Data extracts –
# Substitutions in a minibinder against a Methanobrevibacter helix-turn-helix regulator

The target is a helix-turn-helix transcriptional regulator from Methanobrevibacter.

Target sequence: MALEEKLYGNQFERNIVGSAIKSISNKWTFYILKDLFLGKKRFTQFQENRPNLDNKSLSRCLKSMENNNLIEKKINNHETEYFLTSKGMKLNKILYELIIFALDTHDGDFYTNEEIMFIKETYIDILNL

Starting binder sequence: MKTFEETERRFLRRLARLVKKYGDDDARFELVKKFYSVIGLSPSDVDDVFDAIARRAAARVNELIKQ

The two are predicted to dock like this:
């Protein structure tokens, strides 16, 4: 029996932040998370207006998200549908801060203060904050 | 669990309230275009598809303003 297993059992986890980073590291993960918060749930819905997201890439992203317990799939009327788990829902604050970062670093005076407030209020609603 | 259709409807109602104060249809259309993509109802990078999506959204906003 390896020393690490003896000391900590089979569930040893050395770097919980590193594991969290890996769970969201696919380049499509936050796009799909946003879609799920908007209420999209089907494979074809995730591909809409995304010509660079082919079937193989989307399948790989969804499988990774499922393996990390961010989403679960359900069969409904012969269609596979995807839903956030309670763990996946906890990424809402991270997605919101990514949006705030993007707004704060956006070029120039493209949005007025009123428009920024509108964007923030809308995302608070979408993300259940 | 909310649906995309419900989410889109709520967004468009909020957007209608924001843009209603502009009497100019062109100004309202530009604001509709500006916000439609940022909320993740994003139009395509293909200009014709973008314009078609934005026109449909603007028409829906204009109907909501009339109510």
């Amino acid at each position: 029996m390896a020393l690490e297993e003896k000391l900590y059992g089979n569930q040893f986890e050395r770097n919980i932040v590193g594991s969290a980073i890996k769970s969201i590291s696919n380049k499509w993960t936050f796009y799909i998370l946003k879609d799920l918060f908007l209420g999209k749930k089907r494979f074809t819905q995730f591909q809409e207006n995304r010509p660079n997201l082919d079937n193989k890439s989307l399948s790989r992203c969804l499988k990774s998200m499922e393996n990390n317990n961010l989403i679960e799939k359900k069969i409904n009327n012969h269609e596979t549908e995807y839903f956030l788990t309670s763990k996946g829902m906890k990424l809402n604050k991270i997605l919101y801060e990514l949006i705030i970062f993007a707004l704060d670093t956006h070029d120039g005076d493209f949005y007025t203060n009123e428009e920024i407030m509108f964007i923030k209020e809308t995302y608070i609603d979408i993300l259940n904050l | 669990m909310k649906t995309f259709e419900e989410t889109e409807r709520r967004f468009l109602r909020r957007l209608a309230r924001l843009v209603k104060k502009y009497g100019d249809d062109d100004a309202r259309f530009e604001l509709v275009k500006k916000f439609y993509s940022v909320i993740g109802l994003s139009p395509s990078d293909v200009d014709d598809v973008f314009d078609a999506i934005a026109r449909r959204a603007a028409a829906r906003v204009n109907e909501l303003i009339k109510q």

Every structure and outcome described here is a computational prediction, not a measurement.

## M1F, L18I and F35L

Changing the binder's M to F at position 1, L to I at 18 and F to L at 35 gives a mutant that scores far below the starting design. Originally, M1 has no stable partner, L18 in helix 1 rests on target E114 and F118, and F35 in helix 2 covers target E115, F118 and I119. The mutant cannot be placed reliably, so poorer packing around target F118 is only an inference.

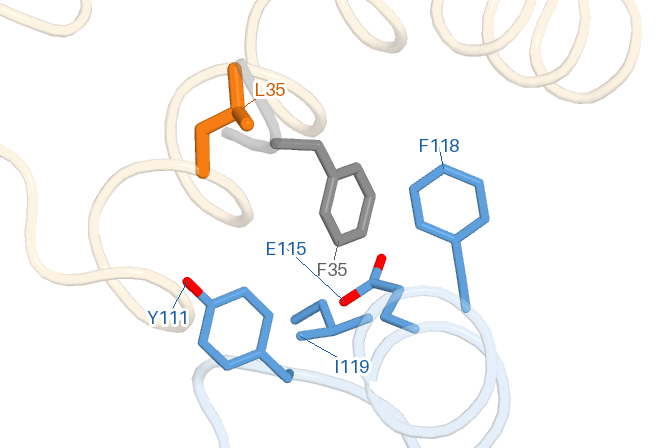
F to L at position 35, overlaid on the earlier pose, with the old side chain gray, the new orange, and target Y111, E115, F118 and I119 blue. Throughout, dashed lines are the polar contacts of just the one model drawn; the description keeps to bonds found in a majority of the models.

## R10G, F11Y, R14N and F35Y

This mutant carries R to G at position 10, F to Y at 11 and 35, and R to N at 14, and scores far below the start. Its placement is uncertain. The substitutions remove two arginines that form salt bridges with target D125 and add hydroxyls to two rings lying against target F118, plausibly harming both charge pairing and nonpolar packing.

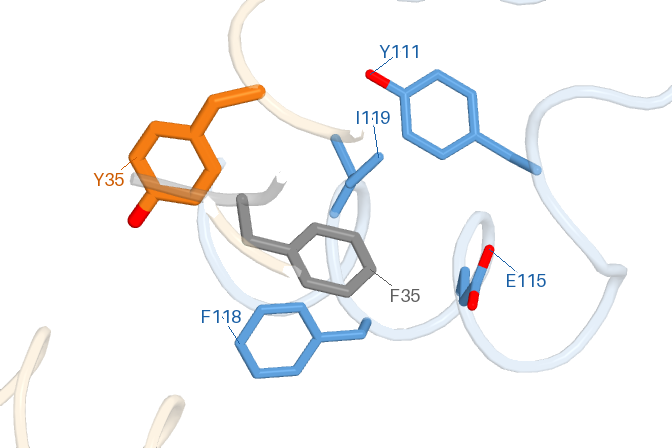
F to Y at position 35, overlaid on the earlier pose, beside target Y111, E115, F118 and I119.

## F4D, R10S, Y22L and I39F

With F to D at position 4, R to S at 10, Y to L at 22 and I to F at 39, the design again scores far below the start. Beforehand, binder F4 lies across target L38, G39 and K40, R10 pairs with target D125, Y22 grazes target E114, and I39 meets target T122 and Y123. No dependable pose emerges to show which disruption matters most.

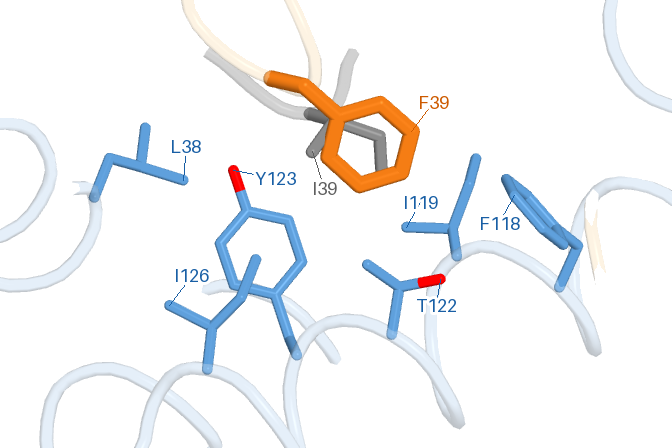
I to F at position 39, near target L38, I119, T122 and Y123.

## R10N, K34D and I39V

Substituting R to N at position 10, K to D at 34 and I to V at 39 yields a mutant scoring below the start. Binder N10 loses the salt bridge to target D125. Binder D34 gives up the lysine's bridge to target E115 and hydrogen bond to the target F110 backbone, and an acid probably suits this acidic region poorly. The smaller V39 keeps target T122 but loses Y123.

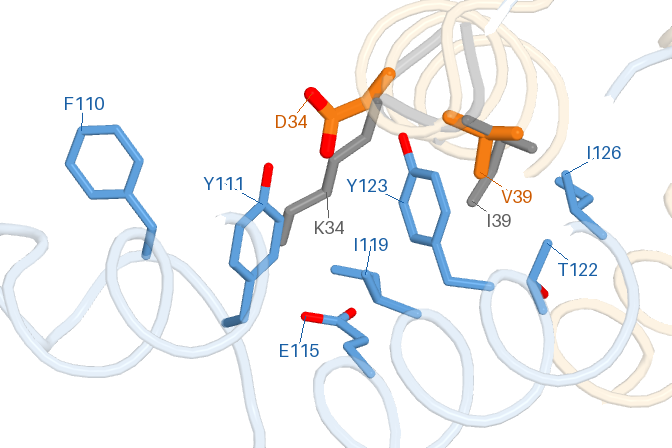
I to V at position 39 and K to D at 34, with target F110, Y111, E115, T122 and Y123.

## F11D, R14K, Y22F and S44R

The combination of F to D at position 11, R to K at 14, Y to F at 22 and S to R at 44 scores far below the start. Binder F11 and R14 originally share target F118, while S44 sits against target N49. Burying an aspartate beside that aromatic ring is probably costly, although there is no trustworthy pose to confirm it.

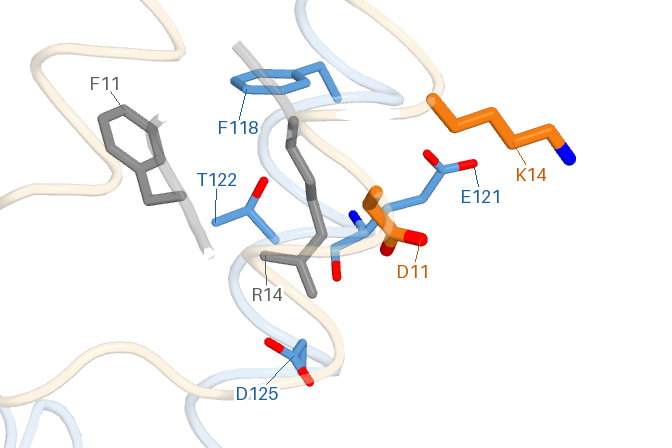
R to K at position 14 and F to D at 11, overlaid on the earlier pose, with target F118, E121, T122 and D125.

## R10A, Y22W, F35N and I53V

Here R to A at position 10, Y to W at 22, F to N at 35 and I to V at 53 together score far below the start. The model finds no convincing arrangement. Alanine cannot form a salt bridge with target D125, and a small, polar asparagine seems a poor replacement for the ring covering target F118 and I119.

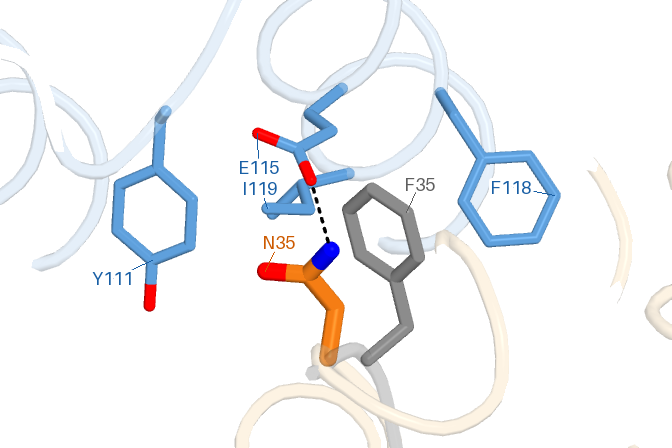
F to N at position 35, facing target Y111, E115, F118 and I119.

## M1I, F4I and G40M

Action item – Wherever "regulator" appears in a line of the entries, copy that line.

Output of the task –
# Substitutions in a minibinder against a Methanobrevibacter helix-turn-helix regulator
The target is a helix-turn-helix transcriptional regulator from Methanobrevibacter.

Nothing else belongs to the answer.